Return each line of the listing that follows in which the string "only" can be found.

————

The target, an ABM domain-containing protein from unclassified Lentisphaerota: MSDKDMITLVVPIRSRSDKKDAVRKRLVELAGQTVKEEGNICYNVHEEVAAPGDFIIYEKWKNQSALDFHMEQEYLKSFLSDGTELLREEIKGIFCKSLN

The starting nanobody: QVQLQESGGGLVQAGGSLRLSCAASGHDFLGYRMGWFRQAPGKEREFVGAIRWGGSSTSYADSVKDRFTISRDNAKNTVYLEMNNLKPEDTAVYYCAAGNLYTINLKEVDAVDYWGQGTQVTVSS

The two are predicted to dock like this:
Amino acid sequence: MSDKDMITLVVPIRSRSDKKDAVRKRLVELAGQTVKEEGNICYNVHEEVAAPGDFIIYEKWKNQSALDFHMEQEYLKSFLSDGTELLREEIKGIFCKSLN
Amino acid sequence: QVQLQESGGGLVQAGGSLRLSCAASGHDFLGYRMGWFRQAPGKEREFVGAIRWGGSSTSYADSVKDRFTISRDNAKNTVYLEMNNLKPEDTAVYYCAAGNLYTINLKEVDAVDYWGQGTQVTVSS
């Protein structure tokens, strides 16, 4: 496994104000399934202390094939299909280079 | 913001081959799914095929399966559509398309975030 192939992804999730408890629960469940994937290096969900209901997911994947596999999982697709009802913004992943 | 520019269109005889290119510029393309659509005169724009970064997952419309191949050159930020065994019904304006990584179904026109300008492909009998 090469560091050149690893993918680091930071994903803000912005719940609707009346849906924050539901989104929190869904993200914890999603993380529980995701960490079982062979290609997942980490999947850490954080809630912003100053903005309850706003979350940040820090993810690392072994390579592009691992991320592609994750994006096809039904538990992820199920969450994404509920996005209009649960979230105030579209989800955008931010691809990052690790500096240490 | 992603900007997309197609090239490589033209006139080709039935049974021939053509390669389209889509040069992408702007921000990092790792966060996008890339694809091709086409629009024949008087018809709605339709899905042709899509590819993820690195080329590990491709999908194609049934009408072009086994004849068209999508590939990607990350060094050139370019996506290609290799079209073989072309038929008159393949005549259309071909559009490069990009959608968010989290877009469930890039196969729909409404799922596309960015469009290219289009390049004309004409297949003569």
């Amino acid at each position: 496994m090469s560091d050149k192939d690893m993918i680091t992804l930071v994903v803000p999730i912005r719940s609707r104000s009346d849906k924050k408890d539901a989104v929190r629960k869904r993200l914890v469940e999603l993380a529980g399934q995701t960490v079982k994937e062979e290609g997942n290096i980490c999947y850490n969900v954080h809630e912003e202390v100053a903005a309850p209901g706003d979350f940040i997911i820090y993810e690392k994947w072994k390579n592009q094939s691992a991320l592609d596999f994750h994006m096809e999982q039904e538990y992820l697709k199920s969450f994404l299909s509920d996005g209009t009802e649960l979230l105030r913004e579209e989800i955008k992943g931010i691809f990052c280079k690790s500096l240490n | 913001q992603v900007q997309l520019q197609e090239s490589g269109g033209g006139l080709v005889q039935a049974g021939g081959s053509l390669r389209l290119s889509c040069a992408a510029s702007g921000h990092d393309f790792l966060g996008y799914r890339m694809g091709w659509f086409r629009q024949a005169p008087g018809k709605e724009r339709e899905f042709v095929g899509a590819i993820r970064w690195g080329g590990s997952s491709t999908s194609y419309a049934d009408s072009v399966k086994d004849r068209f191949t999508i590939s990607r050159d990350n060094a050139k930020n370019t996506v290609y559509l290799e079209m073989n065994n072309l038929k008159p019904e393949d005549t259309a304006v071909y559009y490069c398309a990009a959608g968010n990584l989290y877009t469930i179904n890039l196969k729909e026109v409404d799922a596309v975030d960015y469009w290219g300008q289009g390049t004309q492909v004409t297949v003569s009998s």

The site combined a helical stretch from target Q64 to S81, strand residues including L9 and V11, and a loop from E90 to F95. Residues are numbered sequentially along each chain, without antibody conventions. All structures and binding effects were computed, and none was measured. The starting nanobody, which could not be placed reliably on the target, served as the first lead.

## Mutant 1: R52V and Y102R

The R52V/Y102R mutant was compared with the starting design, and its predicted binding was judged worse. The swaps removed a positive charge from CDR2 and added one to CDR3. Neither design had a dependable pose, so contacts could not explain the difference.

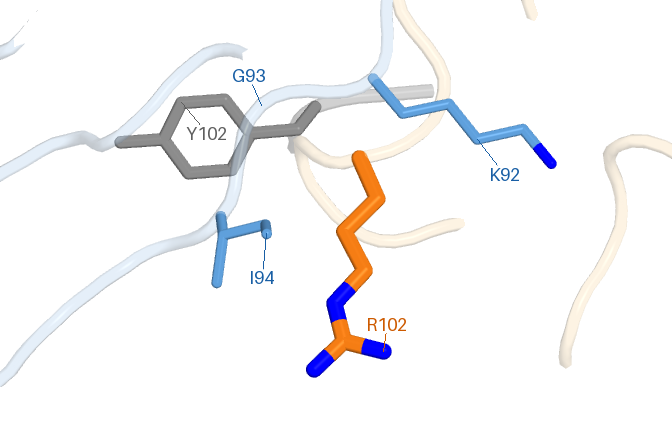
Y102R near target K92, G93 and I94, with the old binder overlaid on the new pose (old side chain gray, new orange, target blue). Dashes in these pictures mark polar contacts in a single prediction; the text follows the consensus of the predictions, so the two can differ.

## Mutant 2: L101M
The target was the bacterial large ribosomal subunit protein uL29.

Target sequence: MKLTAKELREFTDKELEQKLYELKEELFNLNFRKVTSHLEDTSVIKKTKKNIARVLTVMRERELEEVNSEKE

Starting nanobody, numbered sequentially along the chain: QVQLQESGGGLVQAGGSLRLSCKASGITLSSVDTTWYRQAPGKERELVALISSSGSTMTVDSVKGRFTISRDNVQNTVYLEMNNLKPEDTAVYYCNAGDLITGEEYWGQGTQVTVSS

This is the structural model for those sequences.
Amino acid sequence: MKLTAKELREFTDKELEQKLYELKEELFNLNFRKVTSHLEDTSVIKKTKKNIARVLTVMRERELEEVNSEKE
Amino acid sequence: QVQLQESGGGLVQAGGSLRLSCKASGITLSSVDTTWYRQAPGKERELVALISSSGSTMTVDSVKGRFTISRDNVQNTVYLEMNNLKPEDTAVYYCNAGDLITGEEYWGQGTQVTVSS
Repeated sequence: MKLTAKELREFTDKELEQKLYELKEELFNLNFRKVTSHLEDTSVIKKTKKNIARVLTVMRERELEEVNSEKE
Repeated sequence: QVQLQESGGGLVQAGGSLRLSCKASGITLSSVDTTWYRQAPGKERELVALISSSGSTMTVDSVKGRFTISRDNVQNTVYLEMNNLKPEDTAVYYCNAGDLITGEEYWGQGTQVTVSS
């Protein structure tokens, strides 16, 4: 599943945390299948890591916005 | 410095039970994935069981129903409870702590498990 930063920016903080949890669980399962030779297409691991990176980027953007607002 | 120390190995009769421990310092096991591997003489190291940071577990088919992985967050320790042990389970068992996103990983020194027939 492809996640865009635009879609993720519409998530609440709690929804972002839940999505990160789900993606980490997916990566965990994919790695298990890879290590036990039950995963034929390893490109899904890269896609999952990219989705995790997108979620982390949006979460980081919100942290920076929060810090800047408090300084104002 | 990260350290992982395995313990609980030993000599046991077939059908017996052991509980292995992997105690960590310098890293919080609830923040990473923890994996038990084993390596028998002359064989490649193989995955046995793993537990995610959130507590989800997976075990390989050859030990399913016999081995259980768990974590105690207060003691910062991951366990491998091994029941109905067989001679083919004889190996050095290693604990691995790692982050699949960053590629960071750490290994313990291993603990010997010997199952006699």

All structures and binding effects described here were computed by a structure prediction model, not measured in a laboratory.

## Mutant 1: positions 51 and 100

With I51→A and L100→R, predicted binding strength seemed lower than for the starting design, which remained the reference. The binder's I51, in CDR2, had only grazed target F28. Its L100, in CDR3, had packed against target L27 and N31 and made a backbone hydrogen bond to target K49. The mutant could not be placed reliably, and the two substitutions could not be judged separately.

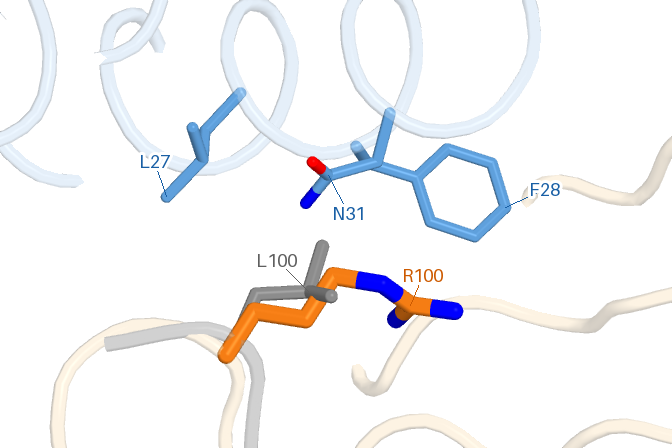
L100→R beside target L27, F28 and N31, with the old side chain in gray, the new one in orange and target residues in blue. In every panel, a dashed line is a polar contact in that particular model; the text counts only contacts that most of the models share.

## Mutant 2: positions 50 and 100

————

**Worked solution**:
With I51→A and L100→R, predicted binding strength seemed lower than for the starting design, which remained the reference. The binder's I51, in CDR2, had only grazed target F28. Its L100, in CDR3, had packed against target L27 and N31 and made a backbone hydrogen bond to target K49. The mutant could not be placed reliably, and the two substitutions could not be judged separately.
L100→R beside target L27, F28 and N31, with the old side chain in gray, the new one in orange and target residues in blue. In every panel, a dashed line is a polar contact in that particular model; the text counts only contacts that most of the models share.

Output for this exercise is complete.